| Data to examine |

···

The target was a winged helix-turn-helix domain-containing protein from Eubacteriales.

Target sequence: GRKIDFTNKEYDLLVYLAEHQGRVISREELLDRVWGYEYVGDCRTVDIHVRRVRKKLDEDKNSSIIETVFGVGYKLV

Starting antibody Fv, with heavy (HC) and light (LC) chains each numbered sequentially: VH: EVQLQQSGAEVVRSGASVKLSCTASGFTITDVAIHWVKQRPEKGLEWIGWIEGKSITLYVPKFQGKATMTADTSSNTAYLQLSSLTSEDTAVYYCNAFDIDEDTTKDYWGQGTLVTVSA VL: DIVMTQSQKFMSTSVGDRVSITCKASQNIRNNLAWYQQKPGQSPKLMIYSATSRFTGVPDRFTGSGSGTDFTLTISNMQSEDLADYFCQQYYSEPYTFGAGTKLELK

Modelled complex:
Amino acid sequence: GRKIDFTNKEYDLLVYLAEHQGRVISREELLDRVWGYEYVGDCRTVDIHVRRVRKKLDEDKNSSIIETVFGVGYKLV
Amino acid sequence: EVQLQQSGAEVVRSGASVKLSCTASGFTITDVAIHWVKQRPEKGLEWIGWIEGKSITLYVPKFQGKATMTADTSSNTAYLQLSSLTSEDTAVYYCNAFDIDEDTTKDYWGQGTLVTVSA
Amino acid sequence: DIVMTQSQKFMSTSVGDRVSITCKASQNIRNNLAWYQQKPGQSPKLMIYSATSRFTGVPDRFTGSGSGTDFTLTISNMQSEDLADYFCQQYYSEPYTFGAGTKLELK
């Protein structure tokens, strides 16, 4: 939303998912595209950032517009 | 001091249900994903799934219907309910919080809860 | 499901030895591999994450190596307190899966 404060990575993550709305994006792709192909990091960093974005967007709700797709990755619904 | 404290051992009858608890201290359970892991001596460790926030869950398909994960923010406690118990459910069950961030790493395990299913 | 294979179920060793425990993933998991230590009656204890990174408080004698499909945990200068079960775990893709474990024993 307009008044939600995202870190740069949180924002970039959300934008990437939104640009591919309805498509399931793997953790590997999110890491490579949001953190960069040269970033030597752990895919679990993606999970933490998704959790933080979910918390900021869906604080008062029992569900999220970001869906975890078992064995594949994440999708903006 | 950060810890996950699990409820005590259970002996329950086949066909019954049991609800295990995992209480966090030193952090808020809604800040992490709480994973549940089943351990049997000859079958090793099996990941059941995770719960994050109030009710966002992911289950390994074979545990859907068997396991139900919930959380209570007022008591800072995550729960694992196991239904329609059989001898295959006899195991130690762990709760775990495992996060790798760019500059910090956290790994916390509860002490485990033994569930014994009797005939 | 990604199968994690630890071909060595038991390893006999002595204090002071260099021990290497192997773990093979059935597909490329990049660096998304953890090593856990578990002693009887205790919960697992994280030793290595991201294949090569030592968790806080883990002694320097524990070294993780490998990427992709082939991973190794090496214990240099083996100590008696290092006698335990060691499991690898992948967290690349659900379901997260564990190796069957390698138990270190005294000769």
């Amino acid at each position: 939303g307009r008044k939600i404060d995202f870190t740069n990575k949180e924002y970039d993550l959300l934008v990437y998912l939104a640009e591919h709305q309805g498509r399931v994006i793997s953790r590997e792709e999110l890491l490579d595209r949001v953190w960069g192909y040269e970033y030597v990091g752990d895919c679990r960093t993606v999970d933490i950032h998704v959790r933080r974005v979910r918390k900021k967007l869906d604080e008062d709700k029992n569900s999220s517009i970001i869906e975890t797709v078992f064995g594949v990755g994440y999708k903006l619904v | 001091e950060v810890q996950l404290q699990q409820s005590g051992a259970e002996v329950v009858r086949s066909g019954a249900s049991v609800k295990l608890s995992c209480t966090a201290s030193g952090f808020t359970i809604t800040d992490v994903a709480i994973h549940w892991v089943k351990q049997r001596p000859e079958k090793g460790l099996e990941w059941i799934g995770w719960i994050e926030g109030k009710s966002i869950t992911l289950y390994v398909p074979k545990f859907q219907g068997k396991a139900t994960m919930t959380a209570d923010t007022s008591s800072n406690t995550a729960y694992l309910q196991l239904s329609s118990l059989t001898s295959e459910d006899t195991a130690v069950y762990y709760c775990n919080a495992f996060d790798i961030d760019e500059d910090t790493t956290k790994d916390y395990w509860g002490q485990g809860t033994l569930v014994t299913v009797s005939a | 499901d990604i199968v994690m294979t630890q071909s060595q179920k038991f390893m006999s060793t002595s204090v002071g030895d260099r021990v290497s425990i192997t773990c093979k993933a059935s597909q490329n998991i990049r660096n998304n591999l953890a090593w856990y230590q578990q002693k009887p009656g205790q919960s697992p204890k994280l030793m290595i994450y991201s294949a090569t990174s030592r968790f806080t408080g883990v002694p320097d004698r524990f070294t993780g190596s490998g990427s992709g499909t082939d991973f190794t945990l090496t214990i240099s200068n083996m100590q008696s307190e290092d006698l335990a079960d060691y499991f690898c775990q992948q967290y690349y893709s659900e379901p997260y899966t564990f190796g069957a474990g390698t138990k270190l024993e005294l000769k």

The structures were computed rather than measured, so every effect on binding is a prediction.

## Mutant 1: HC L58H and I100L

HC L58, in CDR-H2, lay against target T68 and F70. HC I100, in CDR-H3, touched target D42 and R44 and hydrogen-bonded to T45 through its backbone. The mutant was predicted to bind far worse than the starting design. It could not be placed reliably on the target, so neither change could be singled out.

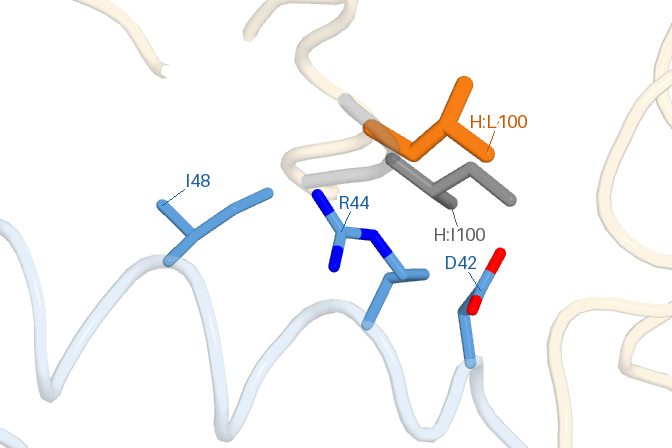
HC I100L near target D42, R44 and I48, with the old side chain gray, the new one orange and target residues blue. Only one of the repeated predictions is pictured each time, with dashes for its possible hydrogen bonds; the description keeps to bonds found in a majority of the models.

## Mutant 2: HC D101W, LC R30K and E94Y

···

| Task goal |
Print out the whole listing word for word. Leave the pictures out.

| Task response |
The target was a winged helix-turn-helix domain-containing protein from Eubacteriales.

Target sequence: GRKIDFTNKEYDLLVYLAEHQGRVISREELLDRVWGYEYVGDCRTVDIHVRRVRKKLDEDKNSSIIETVFGVGYKLV

Starting antibody Fv, with heavy (HC) and light (LC) chains each numbered sequentially: VH: EVQLQQSGAEVVRSGASVKLSCTASGFTITDVAIHWVKQRPEKGLEWIGWIEGKSITLYVPKFQGKATMTADTSSNTAYLQLSSLTSEDTAVYYCNAFDIDEDTTKDYWGQGTLVTVSA VL: DIVMTQSQKFMSTSVGDRVSITCKASQNIRNNLAWYQQKPGQSPKLMIYSATSRFTGVPDRFTGSGSGTDFTLTISNMQSEDLADYFCQQYYSEPYTFGAGTKLELK

Modelled complex:
Amino acid sequence: GRKIDFTNKEYDLLVYLAEHQGRVISREELLDRVWGYEYVGDCRTVDIHVRRVRKKLDEDKNSSIIETVFGVGYKLV
Amino acid sequence: EVQLQQSGAEVVRSGASVKLSCTASGFTITDVAIHWVKQRPEKGLEWIGWIEGKSITLYVPKFQGKATMTADTSSNTAYLQLSSLTSEDTAVYYCNAFDIDEDTTKDYWGQGTLVTVSA
Amino acid sequence: DIVMTQSQKFMSTSVGDRVSITCKASQNIRNNLAWYQQKPGQSPKLMIYSATSRFTGVPDRFTGSGSGTDFTLTISNMQSEDLADYFCQQYYSEPYTFGAGTKLELK
């Protein structure tokens, strides 16, 4: 939303998912595209950032517009 | 001091249900994903799934219907309910919080809860 | 499901030895591999994450190596307190899966 404060990575993550709305994006792709192909990091960093974005967007709700797709990755619904 | 404290051992009858608890201290359970892991001596460790926030869950398909994960923010406690118990459910069950961030790493395990299913 | 294979179920060793425990993933998991230590009656204890990174408080004698499909945990200068079960775990893709474990024993 307009008044939600995202870190740069949180924002970039959300934008990437939104640009591919309805498509399931793997953790590997999110890491490579949001953190960069040269970033030597752990895919679990993606999970933490998704959790933080979910918390900021869906604080008062029992569900999220970001869906975890078992064995594949994440999708903006 | 950060810890996950699990409820005590259970002996329950086949066909019954049991609800295990995992209480966090030193952090808020809604800040992490709480994973549940089943351990049997000859079958090793099996990941059941995770719960994050109030009710966002992911289950390994074979545990859907068997396991139900919930959380209570007022008591800072995550729960694992196991239904329609059989001898295959006899195991130690762990709760775990495992996060790798760019500059910090956290790994916390509860002490485990033994569930014994009797005939 | 990604199968994690630890071909060595038991390893006999002595204090002071260099021990290497192997773990093979059935597909490329990049660096998304953890090593856990578990002693009887205790919960697992994280030793290595991201294949090569030592968790806080883990002694320097524990070294993780490998990427992709082939991973190794090496214990240099083996100590008696290092006698335990060691499991690898992948967290690349659900379901997260564990190796069957390698138990270190005294000769």
């Amino acid at each position: 939303g307009r008044k939600i404060d995202f870190t740069n990575k949180e924002y970039d993550l959300l934008v990437y998912l939104a640009e591919h709305q309805g498509r399931v994006i793997s953790r590997e792709e999110l890491l490579d595209r949001v953190w960069g192909y040269e970033y030597v990091g752990d895919c679990r960093t993606v999970d933490i950032h998704v959790r933080r974005v979910r918390k900021k967007l869906d604080e008062d709700k029992n569900s999220s517009i970001i869906e975890t797709v078992f064995g594949v990755g994440y999708k903006l619904v | 001091e950060v810890q996950l404290q699990q409820s005590g051992a259970e002996v329950v009858r086949s066909g019954a249900s049991v609800k295990l608890s995992c209480t966090a201290s030193g952090f808020t359970i809604t800040d992490v994903a709480i994973h549940w892991v089943k351990q049997r001596p000859e079958k090793g460790l099996e990941w059941i799934g995770w719960i994050e926030g109030k009710s966002i869950t992911l289950y390994v398909p074979k545990f859907q219907g068997k396991a139900t994960m919930t959380a209570d923010t007022s008591s800072n406690t995550a729960y694992l309910q196991l239904s329609s118990l059989t001898s295959e459910d006899t195991a130690v069950y762990y709760c775990n919080a495992f996060d790798i961030d760019e500059d910090t790493t956290k790994d916390y395990w509860g002490q485990g809860t033994l569930v014994t299913v009797s005939a | 499901d990604i199968v994690m294979t630890q071909s060595q179920k038991f390893m006999s060793t002595s204090v002071g030895d260099r021990v290497s425990i192997t773990c093979k993933a059935s597909q490329n998991i990049r660096n998304n591999l953890a090593w856990y230590q578990q002693k009887p009656g205790q919960s697992p204890k994280l030793m290595i994450y991201s294949a090569t990174s030592r968790f806080t408080g883990v002694p320097d004698r524990f070294t993780g190596s490998g990427s992709g499909t082939d991973f190794t945990l090496t214990i240099s200068n083996m100590q008696s307190e290092d006698l335990a079960d060691y499991f690898c775990q992948q967290y690349y893709s659900e379901p997260y899966t564990f190796g069957a474990g390698t138990k270190l024993e005294l000769k």

The structures were computed rather than measured, so every effect on binding is a prediction.

## Mutant 1: HC L58H and I100L

HC L58, in CDR-H2, lay against target T68 and F70. HC I100, in CDR-H3, touched target D42 and R44 and hydrogen-bonded to T45 through its backbone. The mutant was predicted to bind far worse than the starting design. It could not be placed reliably on the target, so neither change could be singled out.

HC I100L near target D42, R44 and I48, with the old side chain gray, the new one orange and target residues blue. Only one of the repeated predictions is pictured each time, with dashes for its possible hydrogen bonds; the description keeps to bonds found in a majority of the models.

## Mutant 2: HC D101W, LC R30K and E94Y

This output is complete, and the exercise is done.